BEGIN Data section

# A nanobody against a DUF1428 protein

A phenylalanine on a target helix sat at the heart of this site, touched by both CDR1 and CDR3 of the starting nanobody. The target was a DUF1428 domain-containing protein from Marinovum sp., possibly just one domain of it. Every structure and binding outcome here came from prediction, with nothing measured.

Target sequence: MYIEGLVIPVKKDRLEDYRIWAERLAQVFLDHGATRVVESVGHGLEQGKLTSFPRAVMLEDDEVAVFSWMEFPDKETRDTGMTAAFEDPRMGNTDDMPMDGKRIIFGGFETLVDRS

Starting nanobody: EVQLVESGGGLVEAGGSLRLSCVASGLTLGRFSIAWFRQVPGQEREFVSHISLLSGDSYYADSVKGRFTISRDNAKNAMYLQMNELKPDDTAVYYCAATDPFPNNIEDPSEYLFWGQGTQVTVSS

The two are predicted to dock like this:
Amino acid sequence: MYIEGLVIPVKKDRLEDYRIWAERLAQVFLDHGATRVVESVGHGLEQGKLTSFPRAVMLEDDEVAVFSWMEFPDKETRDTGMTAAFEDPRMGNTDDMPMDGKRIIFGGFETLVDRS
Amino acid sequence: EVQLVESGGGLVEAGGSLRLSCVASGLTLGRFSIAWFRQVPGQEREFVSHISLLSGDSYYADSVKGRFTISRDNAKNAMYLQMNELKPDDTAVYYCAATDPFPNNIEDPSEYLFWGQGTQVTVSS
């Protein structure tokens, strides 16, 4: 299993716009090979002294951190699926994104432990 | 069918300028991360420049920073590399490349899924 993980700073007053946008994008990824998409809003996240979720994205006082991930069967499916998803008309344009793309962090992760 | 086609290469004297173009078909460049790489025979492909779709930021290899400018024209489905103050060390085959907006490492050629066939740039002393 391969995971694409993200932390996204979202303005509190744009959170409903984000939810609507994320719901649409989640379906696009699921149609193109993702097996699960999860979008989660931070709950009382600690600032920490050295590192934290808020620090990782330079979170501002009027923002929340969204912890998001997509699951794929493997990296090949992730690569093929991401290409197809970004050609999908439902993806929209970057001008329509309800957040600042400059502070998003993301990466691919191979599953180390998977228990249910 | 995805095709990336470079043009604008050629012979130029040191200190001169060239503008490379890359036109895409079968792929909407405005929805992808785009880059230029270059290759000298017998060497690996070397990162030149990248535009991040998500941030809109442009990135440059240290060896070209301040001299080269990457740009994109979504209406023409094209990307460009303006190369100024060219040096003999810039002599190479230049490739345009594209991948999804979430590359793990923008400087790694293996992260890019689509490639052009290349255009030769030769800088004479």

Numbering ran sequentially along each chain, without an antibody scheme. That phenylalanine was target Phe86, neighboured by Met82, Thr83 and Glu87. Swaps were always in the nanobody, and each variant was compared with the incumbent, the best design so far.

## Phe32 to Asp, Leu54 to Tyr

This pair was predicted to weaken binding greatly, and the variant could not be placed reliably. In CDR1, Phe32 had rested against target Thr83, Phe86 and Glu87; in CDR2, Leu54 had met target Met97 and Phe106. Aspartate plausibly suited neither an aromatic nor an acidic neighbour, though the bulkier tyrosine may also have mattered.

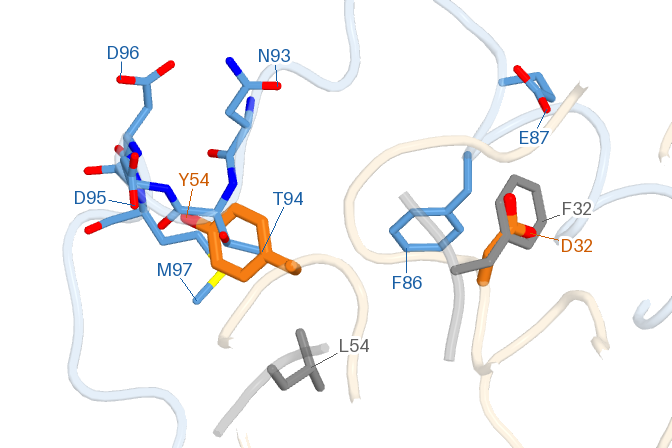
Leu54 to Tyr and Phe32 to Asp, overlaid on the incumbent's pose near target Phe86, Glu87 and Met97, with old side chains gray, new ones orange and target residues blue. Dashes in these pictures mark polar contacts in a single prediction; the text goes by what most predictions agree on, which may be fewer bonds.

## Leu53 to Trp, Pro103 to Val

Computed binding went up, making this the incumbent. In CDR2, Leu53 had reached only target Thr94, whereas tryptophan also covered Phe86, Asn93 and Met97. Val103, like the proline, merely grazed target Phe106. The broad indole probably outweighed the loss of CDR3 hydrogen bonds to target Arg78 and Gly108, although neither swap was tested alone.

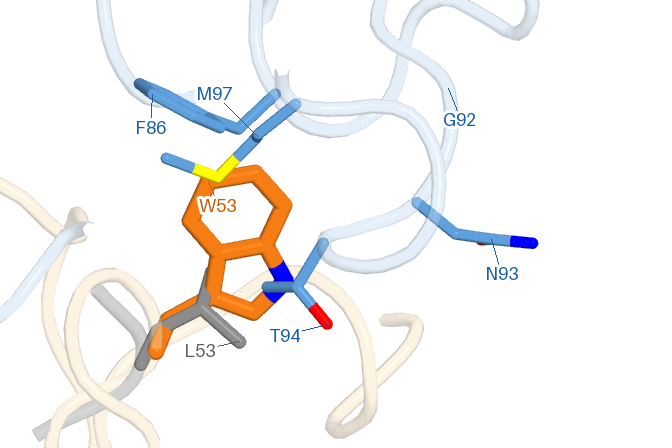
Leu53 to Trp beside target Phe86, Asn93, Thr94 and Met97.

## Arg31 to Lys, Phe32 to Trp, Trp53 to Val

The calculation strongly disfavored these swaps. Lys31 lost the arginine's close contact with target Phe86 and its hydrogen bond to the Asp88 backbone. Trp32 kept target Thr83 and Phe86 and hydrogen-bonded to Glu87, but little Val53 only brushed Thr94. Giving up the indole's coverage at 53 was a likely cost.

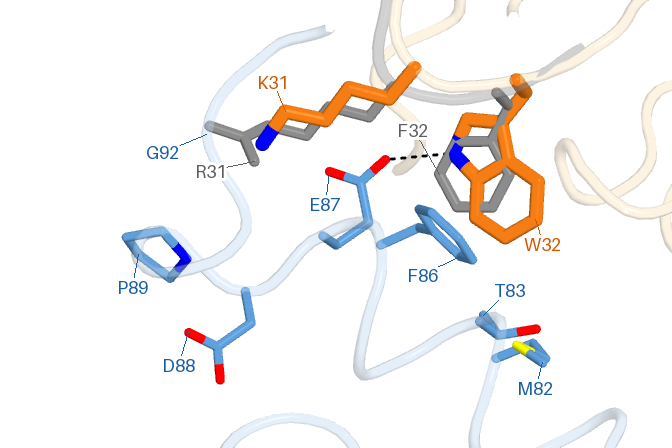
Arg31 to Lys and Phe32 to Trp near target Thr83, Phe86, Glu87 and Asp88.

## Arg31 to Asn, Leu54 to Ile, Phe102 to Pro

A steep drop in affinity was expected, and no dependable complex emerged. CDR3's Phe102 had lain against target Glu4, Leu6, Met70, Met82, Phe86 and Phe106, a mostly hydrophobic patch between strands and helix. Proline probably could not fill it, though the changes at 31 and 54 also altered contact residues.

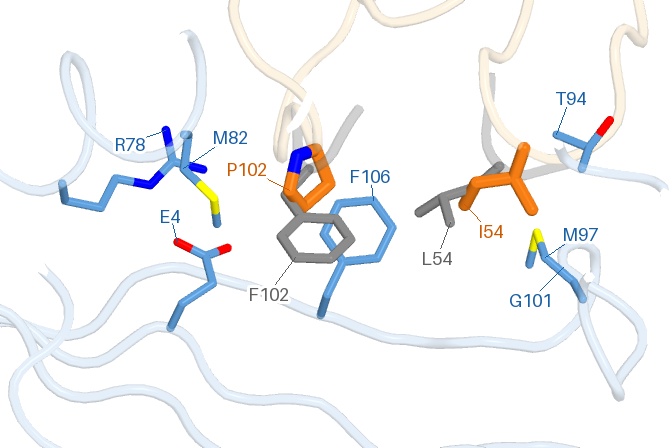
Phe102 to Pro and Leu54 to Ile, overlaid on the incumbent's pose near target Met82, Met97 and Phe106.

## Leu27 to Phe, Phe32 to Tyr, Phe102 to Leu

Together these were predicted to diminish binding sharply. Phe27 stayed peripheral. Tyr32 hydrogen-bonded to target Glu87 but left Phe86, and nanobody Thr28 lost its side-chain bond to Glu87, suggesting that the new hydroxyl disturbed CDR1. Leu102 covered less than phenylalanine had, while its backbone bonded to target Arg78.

END Data section

§ **Directions for this task**
What's needed is an exact copy of the lines above from the one with "The calculation strongly" through the one with "## Leu27 to Phe, Phe32 to Tyr, Phe102 to Leu", both included; the pictures stay out.

§ **Task result**
The calculation strongly disfavored these swaps. Lys31 lost the arginine's close contact with target Phe86 and its hydrogen bond to the Asp88 backbone. Trp32 kept target Thr83 and Phe86 and hydrogen-bonded to Glu87, but little Val53 only brushed Thr94. Giving up the indole's coverage at 53 was a likely cost.

Arg31 to Lys and Phe32 to Trp near target Thr83, Phe86, Glu87 and Asp88.

## Arg31 to Asn, Leu54 to Ile, Phe102 to Pro

A steep drop in affinity was expected, and no dependable complex emerged. CDR3's Phe102 had lain against target Glu4, Leu6, Met70, Met82, Phe86 and Phe106, a mostly hydrophobic patch between strands and helix. Proline probably could not fill it, though the changes at 31 and 54 also altered contact residues.

Phe102 to Pro and Leu54 to Ile, overlaid on the incumbent's pose near target Met82, Met97 and Phe106.

## Leu27 to Phe, Phe32 to Tyr, Phe102 to Leu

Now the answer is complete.